Sex differences in corticosterone levels in response to citalopram (15 mg/kg) were masculinized by testosterone. Intact females exhibited greater corticosterone than males after ip injection of vehicle (A) and citalopram (B). *, P < 0.05. Corticosterone was not affected by OVX+V but was masculinized by TP. #, P < 0.05, compared with intact and OVX+V females. Citalopram delayed recovery at time 120 in OVX+V females. §, P < 0.05, compared with vehicle. The ip injection occurred immediately after time 0. C, Analysis of AUC revealed overall sex difference in corticosterone that was masculinized by TP in response to vehicle or citalopram injections. *, P < 0.05, different from males and OVX+TP females. Citalopram significantly increased overall levels of corticosterone. #, P < 0.05, main effect of drug. D, The rise of corticosterone from 0 to 30 min in response to vehicle or citalopram injections was greater in intact females than males. *, P < 0.05. Citalopram caused a greater rise than vehicle. #, P < 0.0001. E, The rate of recovery from 30 to 120 min was higher with citalopram treatment than vehicle. #, P < 0.05.

Figure 3

Effects of sex and gonadal hormones on stress-related gene expression in primary tissues of the HPA axis. A, TP exposure in females reduced CRF mRNA in the PVN. #, P < 0.05, different from OVX+V. B, There were no differences in expression of vasopressin in the PVN. C, Intact and TP-treated females displayed lower 5-HT 2A receptor than males in the PVN. *, P < 0.05, compared with males. Expression was increased in OVX+V females. §, P < 0.05, different from intact and TP-treated females. D and F, There were no differences in POMC or CRF receptor-1 in the pituitary. E, There is a dramatic sex difference in CRF binding protein. *, P < 0.05, compared with males. OVX+V females also displayed greater expression than males but reduced from intact females. §, P < 0.05, different from all other groups. TP exposure in females increased CRF binding protein mRNA. #, P < 0.05, different from all other groups. G, TP treatment in females reduced melanocortin 2 receptor mRNA in the adrenal gland. #, P < 0.05, different from intact females. H, 11βHSD-1 mRNA was reduced in intact and OVX+V females (*, P < 0.05, different from males) and was increased by TP treatment. #, P < 0.05, different from OVX+V females.

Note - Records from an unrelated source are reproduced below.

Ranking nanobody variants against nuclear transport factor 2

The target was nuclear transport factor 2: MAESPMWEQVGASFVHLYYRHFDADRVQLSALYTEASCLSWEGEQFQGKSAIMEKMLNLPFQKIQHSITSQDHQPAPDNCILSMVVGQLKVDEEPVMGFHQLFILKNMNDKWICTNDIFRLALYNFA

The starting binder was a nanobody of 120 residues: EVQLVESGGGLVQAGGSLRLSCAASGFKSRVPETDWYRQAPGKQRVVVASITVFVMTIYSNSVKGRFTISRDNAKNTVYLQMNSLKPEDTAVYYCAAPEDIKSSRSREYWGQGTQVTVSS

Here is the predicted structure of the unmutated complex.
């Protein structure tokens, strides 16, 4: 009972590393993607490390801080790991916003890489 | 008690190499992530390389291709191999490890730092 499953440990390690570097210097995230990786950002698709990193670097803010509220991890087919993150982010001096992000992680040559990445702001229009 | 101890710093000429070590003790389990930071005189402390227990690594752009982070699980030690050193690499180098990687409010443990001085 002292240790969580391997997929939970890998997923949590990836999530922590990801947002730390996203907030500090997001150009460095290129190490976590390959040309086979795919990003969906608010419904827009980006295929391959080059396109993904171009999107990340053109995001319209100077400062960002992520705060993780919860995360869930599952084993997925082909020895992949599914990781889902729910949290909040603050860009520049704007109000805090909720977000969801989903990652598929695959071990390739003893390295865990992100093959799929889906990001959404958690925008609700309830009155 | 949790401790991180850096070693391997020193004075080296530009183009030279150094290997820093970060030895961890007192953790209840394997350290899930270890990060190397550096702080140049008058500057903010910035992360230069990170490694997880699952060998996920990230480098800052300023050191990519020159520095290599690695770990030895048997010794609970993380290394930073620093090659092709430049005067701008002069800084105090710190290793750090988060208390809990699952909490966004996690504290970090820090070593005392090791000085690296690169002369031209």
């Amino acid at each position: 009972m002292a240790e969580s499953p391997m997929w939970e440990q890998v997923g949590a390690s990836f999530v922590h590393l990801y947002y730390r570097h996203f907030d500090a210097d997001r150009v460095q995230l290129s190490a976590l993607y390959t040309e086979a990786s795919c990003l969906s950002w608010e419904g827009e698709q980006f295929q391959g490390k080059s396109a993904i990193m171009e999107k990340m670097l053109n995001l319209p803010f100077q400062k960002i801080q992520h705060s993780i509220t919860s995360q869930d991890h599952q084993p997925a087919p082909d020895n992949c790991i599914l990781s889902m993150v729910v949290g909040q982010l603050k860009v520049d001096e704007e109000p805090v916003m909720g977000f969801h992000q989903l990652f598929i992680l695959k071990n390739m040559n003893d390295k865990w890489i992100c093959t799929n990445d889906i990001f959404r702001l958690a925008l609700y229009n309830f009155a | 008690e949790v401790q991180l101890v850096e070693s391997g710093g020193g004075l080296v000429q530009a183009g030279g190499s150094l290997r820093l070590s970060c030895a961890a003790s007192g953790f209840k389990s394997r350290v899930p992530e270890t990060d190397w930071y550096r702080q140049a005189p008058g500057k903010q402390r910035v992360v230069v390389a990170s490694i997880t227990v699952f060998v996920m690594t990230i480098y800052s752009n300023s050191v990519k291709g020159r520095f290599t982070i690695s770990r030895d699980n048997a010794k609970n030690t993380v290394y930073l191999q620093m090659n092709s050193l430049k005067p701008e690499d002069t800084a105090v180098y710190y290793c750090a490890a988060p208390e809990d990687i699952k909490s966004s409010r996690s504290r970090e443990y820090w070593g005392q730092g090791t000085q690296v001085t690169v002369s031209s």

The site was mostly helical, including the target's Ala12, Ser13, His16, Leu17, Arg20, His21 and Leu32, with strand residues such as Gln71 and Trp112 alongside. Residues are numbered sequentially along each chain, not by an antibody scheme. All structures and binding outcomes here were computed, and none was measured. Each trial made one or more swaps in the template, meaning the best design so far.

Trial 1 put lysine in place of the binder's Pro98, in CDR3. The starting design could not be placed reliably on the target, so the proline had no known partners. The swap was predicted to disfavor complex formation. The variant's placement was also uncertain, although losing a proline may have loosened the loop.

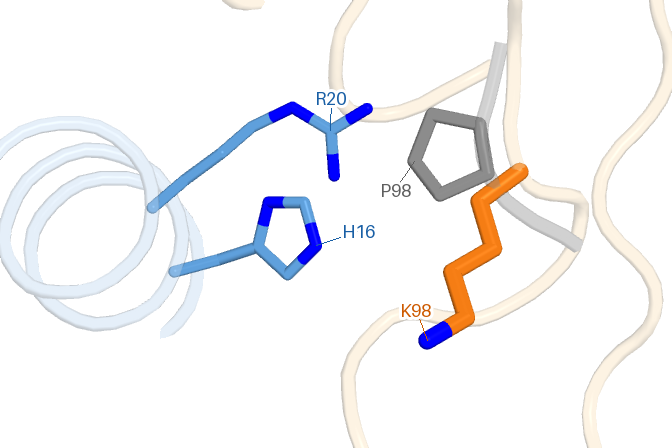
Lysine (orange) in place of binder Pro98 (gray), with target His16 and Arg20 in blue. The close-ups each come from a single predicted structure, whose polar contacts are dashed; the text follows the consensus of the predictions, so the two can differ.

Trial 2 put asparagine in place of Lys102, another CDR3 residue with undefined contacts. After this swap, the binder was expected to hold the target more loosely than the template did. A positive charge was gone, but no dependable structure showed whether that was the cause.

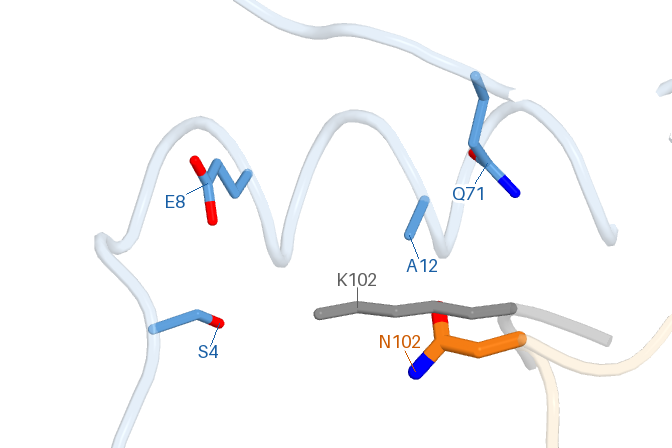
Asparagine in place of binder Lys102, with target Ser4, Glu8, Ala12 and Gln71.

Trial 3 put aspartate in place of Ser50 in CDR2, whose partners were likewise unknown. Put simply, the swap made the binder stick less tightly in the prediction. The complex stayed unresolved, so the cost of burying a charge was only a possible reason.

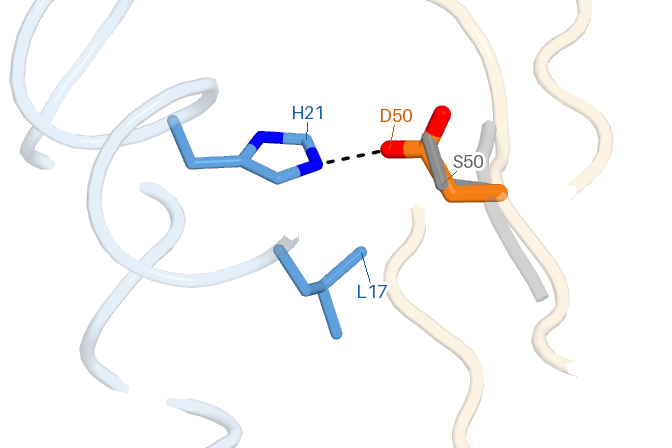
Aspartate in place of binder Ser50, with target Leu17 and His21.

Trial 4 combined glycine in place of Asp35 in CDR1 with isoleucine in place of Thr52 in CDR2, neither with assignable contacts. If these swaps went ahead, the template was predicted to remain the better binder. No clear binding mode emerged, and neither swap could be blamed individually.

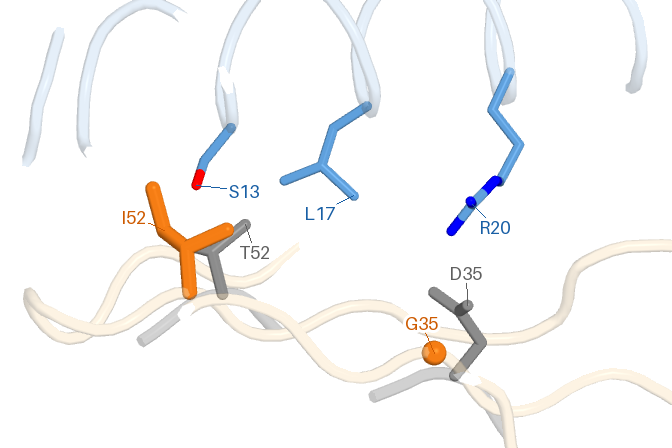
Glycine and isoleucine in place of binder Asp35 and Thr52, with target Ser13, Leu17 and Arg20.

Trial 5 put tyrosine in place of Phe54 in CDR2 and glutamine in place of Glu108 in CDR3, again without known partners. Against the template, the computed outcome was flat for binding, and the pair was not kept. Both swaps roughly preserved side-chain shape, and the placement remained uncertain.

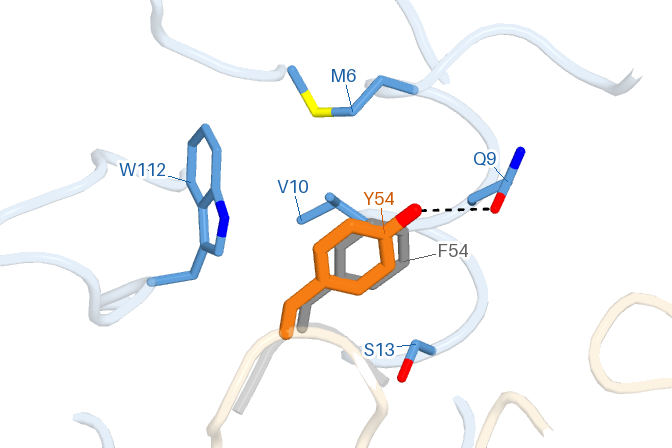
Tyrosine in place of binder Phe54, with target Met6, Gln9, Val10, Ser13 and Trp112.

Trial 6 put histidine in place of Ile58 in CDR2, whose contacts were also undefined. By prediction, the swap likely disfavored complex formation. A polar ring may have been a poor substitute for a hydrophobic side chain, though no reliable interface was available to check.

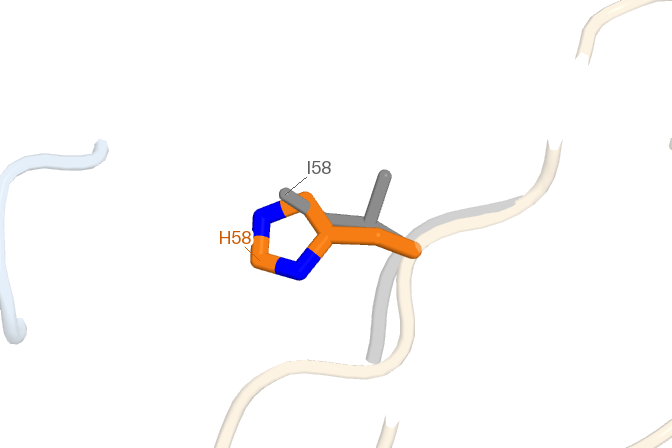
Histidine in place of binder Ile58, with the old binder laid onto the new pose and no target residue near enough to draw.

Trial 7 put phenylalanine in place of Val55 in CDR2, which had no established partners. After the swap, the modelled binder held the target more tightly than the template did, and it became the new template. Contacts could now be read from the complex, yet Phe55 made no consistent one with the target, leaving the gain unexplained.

I, Intact and OVX+TP females displayed greater expression of TH than males. *, P < 0.05, different from males. J, Sex differences in adrenal weight were masculinized by TP treatment. Both the right and left adrenal glands were heavier in intact and OVX+V females compared with males and OVX+TP females. *, P < 0.05.

Figure 4

There were no sex differences in TPH2 mRNA in the dorsal raphe (DR) nucleus. A, Representative images of TPH2 silver grains in the middle vmDR. B, There was a trend for group differences in TPH2 in the middle vmDR. C, There were no differences in the caudal dmDR. Diagram of middle DR adapted from mouse atlas (34). aq, Aqueduct; dmDR, dorsomedial DR; vmDR, ventromedial DR; xscp, decussation of the superior cerebellar peduncle.

Figure 5

Effects of sex and gonadal hormones on stress-related gene expression in feedback regions of the HPA axis. A, Intact and OVX+V females had lower GR mRNA expression in the dorsal hippocampus CA1 region than males. *, P < 0.05. TP treatment decreased GR further. #, P < 0.05, compared with OVX+V females. B, There were no group differences in GR mRNA in the ventral hippocampus. C and E, Intact and OVX+TP females had lower expression of GAD65 mRNA in the BNST and lateral septum than males. *, P < 0.05. Both OVX groups had higher expression than intact females in the lateral septum. #, P < 0.05. D and F, There was a trend for group differences in GAD67 in the BNST and no differences in the lateral septum.